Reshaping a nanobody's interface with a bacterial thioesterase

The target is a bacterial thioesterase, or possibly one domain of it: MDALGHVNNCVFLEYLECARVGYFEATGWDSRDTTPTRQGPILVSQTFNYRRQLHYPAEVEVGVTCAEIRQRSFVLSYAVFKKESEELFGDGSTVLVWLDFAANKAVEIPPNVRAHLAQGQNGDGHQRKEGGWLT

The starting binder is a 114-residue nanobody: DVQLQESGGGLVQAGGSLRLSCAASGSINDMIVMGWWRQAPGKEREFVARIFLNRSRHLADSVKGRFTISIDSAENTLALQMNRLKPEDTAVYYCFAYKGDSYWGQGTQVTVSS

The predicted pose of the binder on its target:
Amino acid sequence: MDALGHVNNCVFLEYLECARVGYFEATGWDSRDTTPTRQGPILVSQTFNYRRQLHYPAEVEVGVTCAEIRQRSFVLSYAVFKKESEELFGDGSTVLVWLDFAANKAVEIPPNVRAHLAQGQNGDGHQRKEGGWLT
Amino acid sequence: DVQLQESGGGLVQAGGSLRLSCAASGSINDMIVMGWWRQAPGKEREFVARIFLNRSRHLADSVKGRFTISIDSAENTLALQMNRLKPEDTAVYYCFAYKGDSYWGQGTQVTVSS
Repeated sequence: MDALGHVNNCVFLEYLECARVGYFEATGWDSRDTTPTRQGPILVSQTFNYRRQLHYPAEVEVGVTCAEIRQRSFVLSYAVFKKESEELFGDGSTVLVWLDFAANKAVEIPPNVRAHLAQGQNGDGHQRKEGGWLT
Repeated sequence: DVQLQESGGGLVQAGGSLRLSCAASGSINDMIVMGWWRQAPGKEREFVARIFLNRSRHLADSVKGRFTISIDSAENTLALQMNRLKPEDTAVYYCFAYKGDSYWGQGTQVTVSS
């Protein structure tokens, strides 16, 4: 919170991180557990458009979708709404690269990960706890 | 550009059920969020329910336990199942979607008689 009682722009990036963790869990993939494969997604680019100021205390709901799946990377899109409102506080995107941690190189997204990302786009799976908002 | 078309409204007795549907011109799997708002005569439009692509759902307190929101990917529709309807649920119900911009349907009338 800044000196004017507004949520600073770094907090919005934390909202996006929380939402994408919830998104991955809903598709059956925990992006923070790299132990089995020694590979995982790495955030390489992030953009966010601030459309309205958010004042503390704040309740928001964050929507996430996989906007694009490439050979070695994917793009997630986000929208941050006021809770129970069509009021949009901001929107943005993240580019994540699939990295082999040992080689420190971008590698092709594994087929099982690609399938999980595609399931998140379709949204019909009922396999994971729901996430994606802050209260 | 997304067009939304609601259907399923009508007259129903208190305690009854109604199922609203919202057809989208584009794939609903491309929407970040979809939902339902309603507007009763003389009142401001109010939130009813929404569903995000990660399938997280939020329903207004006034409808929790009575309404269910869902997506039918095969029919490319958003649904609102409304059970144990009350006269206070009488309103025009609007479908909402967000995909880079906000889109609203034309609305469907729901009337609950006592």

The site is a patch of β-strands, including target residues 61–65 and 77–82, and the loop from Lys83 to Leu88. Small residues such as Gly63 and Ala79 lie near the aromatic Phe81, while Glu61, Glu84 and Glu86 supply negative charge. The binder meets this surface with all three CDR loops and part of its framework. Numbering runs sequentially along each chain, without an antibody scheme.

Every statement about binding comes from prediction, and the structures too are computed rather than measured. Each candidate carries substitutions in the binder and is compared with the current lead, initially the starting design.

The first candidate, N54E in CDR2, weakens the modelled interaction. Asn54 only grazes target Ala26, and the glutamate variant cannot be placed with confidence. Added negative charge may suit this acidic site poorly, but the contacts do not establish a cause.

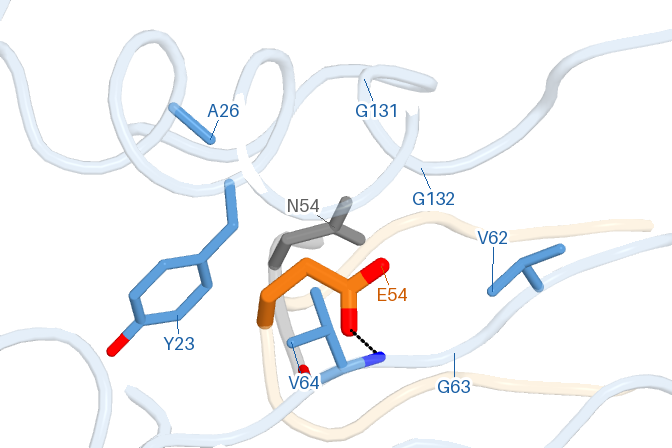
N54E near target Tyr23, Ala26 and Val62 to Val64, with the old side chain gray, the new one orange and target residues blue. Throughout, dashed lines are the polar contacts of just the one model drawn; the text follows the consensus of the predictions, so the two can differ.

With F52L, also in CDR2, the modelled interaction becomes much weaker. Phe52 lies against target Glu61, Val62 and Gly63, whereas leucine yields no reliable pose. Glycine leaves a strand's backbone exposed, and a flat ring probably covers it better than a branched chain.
•••
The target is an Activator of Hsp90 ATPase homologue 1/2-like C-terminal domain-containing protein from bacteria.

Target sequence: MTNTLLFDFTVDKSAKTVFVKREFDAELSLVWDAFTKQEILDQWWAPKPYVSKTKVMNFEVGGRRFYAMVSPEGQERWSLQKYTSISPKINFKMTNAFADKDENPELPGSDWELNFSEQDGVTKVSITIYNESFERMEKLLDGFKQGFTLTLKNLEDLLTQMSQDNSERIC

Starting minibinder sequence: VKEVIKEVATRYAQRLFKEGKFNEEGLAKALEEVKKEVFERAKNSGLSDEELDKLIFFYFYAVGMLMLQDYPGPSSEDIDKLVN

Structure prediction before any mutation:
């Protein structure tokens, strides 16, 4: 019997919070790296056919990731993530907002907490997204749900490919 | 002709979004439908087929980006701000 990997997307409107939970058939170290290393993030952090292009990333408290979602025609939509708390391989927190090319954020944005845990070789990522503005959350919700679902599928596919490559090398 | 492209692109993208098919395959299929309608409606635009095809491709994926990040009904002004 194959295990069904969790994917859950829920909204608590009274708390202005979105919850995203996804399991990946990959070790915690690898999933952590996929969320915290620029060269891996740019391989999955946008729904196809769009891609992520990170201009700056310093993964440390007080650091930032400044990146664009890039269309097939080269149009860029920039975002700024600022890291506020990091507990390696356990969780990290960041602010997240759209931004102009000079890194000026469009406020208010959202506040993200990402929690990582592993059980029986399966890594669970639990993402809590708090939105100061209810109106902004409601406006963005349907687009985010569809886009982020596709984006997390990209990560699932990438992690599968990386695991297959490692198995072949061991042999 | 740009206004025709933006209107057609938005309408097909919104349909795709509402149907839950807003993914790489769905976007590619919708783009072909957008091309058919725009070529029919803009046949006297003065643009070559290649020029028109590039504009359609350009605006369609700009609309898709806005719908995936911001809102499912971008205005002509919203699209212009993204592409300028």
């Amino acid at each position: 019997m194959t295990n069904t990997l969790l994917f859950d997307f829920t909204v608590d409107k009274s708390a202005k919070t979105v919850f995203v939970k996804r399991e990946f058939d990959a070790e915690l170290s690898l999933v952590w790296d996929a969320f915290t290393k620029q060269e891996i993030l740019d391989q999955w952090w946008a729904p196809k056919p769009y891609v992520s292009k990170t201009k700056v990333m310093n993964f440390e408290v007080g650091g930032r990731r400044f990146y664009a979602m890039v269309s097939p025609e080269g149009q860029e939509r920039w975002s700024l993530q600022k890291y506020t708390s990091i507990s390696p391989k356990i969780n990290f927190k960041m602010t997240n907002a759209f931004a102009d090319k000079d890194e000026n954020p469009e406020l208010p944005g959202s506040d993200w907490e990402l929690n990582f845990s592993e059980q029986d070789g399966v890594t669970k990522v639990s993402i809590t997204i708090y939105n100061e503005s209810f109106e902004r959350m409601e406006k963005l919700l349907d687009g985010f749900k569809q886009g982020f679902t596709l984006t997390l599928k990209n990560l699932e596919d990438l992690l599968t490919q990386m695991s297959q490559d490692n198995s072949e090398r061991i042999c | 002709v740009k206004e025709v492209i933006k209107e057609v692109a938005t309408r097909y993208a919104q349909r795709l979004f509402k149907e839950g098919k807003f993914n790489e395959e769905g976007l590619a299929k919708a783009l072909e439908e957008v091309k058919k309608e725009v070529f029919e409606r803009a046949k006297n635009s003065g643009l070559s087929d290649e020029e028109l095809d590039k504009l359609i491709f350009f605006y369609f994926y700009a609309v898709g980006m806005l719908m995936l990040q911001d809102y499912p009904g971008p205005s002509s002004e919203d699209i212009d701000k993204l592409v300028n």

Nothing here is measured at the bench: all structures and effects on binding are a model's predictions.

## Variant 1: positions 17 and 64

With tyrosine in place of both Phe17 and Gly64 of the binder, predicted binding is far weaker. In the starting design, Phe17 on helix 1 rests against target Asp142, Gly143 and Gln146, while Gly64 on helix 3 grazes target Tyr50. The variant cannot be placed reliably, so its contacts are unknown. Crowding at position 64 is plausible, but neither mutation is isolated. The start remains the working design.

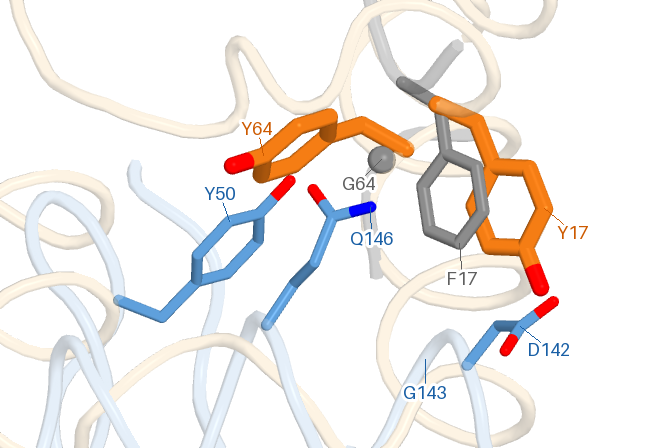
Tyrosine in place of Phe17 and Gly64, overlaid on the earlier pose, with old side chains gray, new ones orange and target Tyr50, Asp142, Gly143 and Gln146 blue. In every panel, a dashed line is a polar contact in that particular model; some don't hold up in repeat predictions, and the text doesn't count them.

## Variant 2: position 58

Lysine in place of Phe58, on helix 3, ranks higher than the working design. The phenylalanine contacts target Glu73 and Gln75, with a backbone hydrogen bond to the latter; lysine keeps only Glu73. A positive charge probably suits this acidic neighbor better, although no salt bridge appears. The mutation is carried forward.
•••
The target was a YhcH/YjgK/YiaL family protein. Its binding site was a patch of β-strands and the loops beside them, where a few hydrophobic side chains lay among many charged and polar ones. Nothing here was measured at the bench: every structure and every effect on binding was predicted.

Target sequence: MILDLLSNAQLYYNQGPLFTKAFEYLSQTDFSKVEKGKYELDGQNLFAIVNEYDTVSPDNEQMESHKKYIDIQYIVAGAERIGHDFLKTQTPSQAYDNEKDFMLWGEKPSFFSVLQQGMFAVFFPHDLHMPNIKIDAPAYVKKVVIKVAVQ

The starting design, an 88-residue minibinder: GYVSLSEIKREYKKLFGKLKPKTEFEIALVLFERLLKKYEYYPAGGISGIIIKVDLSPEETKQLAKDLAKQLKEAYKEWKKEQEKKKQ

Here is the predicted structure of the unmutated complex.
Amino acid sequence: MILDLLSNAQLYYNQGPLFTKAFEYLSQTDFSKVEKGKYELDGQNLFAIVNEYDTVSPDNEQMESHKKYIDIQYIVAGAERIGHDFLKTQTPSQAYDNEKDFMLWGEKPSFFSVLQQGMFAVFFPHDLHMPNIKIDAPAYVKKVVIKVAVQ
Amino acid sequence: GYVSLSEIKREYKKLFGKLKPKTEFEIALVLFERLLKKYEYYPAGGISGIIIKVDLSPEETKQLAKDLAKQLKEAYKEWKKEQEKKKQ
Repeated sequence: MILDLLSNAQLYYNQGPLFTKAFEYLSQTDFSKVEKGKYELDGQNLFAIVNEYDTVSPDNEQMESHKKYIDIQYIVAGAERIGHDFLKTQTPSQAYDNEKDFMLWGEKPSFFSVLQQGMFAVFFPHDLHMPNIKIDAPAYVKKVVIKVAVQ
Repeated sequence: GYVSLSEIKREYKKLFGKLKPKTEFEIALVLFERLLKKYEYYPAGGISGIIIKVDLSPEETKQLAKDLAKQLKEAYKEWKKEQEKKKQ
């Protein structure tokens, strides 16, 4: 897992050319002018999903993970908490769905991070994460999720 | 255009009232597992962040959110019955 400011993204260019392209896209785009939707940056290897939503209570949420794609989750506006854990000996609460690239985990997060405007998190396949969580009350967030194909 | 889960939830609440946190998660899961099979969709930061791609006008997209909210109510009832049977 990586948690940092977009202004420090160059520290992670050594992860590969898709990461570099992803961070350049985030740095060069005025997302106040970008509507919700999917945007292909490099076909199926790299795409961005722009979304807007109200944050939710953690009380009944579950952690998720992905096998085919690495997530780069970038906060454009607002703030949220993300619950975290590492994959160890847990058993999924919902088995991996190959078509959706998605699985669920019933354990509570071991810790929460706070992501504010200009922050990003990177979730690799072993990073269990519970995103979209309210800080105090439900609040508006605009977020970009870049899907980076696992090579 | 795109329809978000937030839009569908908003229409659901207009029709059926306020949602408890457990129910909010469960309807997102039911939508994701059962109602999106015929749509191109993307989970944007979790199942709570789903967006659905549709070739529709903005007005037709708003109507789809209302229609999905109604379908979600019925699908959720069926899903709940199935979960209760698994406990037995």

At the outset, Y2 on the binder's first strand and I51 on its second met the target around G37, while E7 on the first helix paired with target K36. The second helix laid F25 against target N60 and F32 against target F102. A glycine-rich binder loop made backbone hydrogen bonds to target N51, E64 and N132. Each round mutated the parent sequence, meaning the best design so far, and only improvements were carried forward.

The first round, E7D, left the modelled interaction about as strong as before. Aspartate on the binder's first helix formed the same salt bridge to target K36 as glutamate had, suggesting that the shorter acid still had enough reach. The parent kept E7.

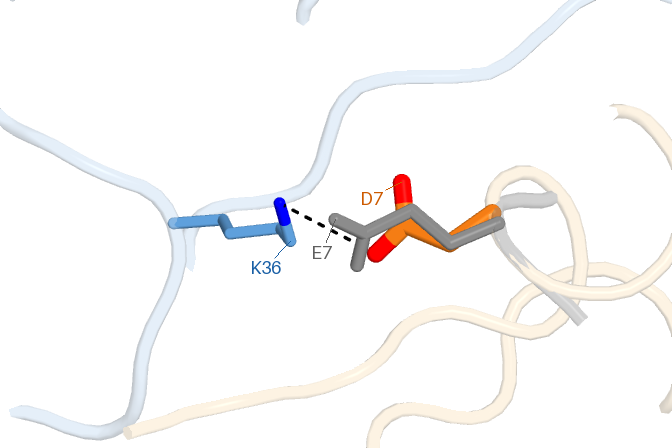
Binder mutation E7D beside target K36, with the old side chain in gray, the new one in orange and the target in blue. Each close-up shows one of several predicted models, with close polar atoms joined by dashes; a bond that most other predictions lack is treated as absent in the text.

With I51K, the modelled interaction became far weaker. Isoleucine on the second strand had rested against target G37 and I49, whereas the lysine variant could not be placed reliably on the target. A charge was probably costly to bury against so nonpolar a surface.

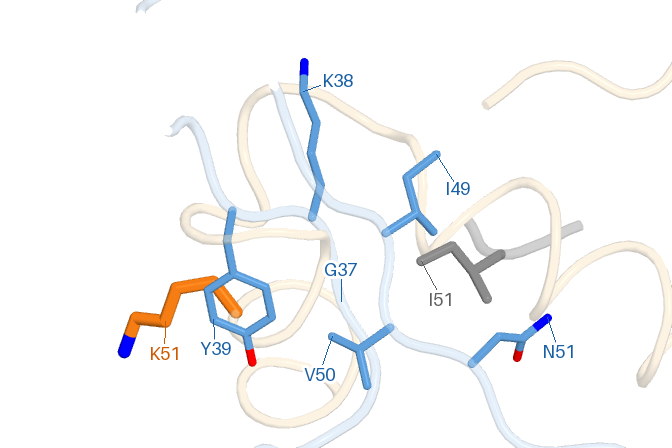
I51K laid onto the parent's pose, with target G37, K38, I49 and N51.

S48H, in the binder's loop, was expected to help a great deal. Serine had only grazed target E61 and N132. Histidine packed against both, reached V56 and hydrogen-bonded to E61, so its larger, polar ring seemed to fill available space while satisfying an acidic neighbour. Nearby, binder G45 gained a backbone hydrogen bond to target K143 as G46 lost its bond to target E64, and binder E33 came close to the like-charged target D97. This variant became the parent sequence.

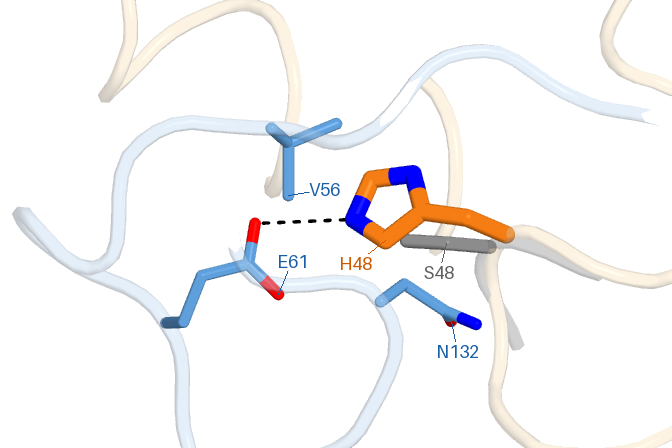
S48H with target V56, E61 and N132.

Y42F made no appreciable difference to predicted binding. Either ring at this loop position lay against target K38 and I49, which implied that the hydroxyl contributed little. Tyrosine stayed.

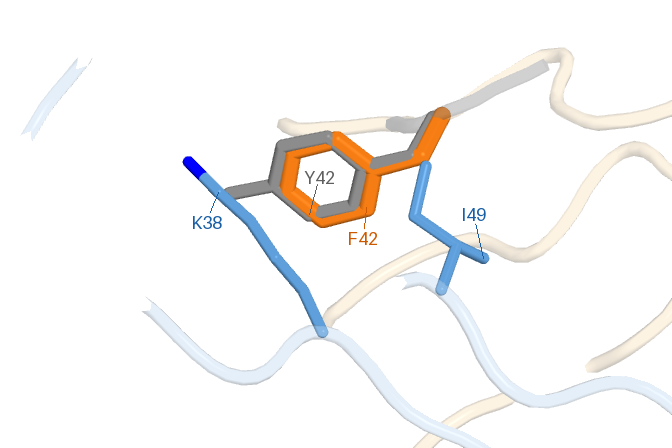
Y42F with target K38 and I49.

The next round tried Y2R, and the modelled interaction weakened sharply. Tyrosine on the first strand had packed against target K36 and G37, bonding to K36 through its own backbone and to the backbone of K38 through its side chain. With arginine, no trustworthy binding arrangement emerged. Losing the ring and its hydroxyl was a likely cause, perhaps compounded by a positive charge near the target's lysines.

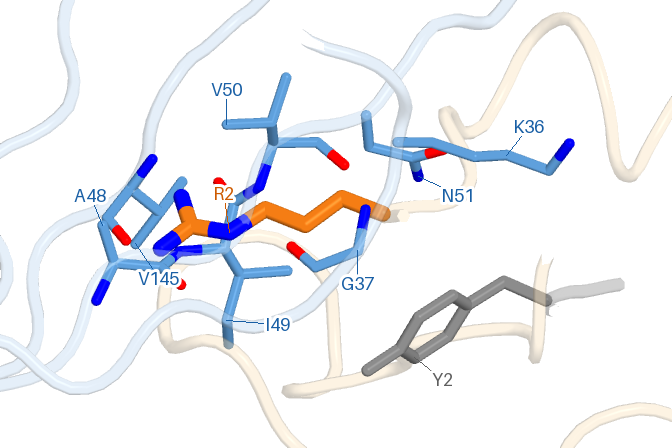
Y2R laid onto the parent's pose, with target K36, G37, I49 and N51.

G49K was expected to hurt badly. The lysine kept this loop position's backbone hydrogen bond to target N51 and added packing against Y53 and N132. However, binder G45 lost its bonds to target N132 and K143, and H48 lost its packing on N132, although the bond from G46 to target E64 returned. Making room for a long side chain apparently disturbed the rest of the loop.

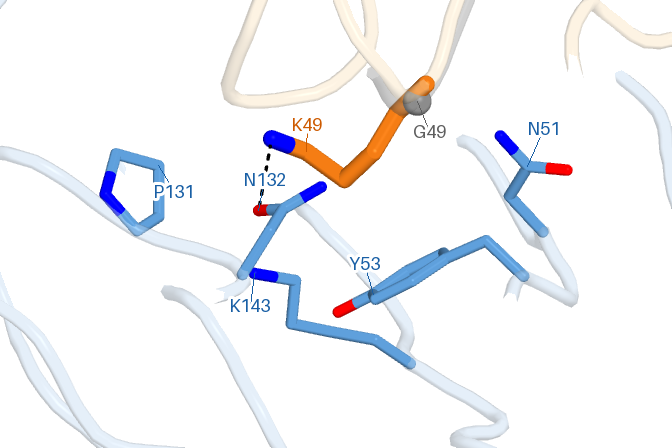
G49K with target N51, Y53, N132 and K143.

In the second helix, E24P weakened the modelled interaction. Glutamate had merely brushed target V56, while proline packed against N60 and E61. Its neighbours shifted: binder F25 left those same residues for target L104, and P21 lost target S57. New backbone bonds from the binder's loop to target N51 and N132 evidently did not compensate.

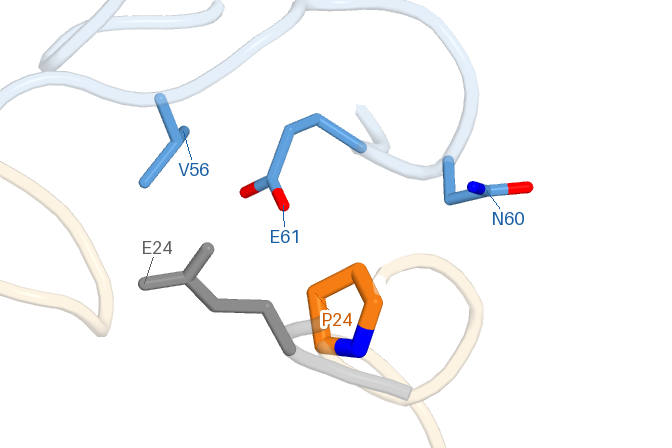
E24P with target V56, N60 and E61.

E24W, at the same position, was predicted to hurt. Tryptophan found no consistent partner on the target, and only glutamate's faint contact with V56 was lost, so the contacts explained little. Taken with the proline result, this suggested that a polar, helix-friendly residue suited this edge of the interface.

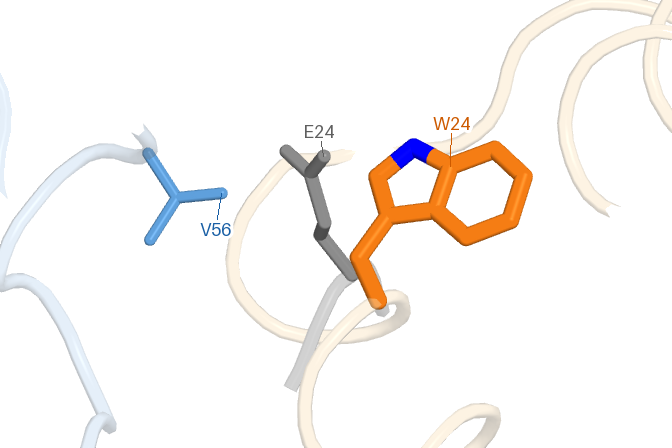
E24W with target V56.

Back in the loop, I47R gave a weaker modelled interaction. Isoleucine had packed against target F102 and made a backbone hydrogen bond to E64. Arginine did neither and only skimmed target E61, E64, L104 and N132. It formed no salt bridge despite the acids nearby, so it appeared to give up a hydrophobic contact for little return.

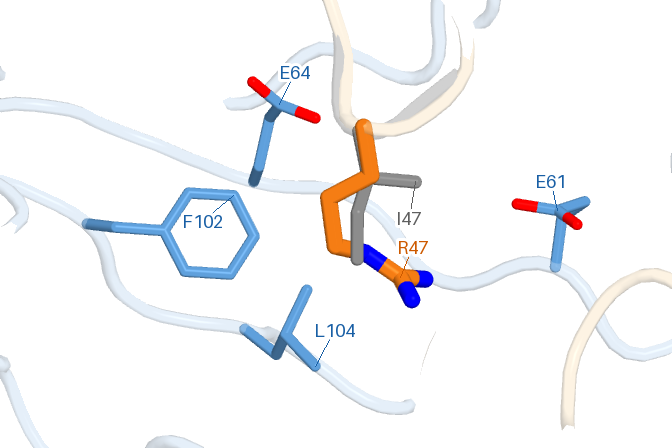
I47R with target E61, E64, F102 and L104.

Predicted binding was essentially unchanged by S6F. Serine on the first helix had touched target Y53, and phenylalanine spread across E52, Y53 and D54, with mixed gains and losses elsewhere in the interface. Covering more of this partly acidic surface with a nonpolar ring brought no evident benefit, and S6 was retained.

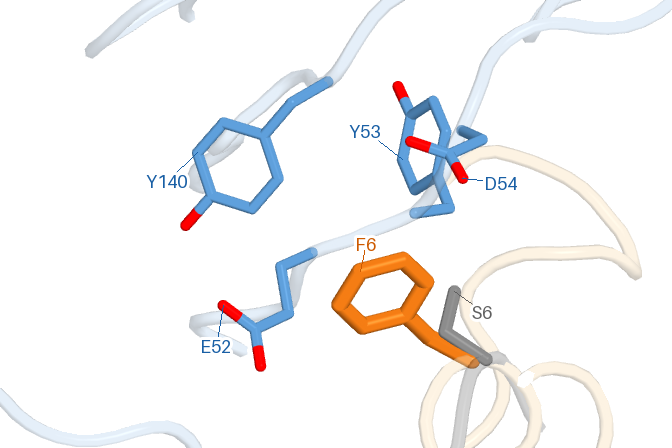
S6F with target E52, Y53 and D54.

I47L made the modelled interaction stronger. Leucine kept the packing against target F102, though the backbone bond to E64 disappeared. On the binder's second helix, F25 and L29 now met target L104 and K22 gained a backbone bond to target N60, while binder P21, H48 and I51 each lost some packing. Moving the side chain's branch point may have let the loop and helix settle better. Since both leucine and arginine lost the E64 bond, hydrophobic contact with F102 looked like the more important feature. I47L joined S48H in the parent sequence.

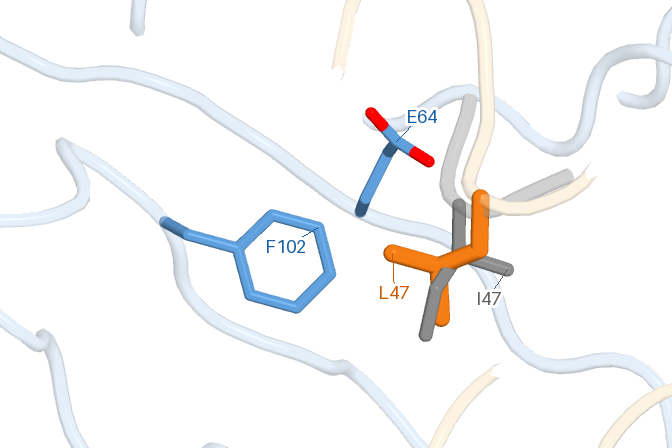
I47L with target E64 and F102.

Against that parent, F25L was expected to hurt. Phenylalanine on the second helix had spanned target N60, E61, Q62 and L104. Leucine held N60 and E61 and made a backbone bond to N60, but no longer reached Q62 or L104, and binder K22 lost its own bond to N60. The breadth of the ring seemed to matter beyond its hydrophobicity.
•••
◆ Task to carry out
Find the word "MDALGHVNNCVFLEYLECARVGYFEATGWDSRDTTPTRQGPILVSQTFNYRRQLHYPAEVEVGVTCAEIRQRSFVLSYAVFKKESEELFGDGSTVLVWLDFAANKAVEIPPNVRAHLAQGQNGDGHQRKEGGWLT" in the records. Copy every line it appears in.

◆ Your solution
The target is a bacterial thioesterase, or possibly one domain of it: MDALGHVNNCVFLEYLECARVGYFEATGWDSRDTTPTRQGPILVSQTFNYRRQLHYPAEVEVGVTCAEIRQRSFVLSYAVFKKESEELFGDGSTVLVWLDFAANKAVEIPPNVRAHLAQGQNGDGHQRKEGGWLT
Amino acid sequence: MDALGHVNNCVFLEYLECARVGYFEATGWDSRDTTPTRQGPILVSQTFNYRRQLHYPAEVEVGVTCAEIRQRSFVLSYAVFKKESEELFGDGSTVLVWLDFAANKAVEIPPNVRAHLAQGQNGDGHQRKEGGWLT
Repeated sequence: MDALGHVNNCVFLEYLECARVGYFEATGWDSRDTTPTRQGPILVSQTFNYRRQLHYPAEVEVGVTCAEIRQRSFVLSYAVFKKESEELFGDGSTVLVWLDFAANKAVEIPPNVRAHLAQGQNGDGHQRKEGGWLT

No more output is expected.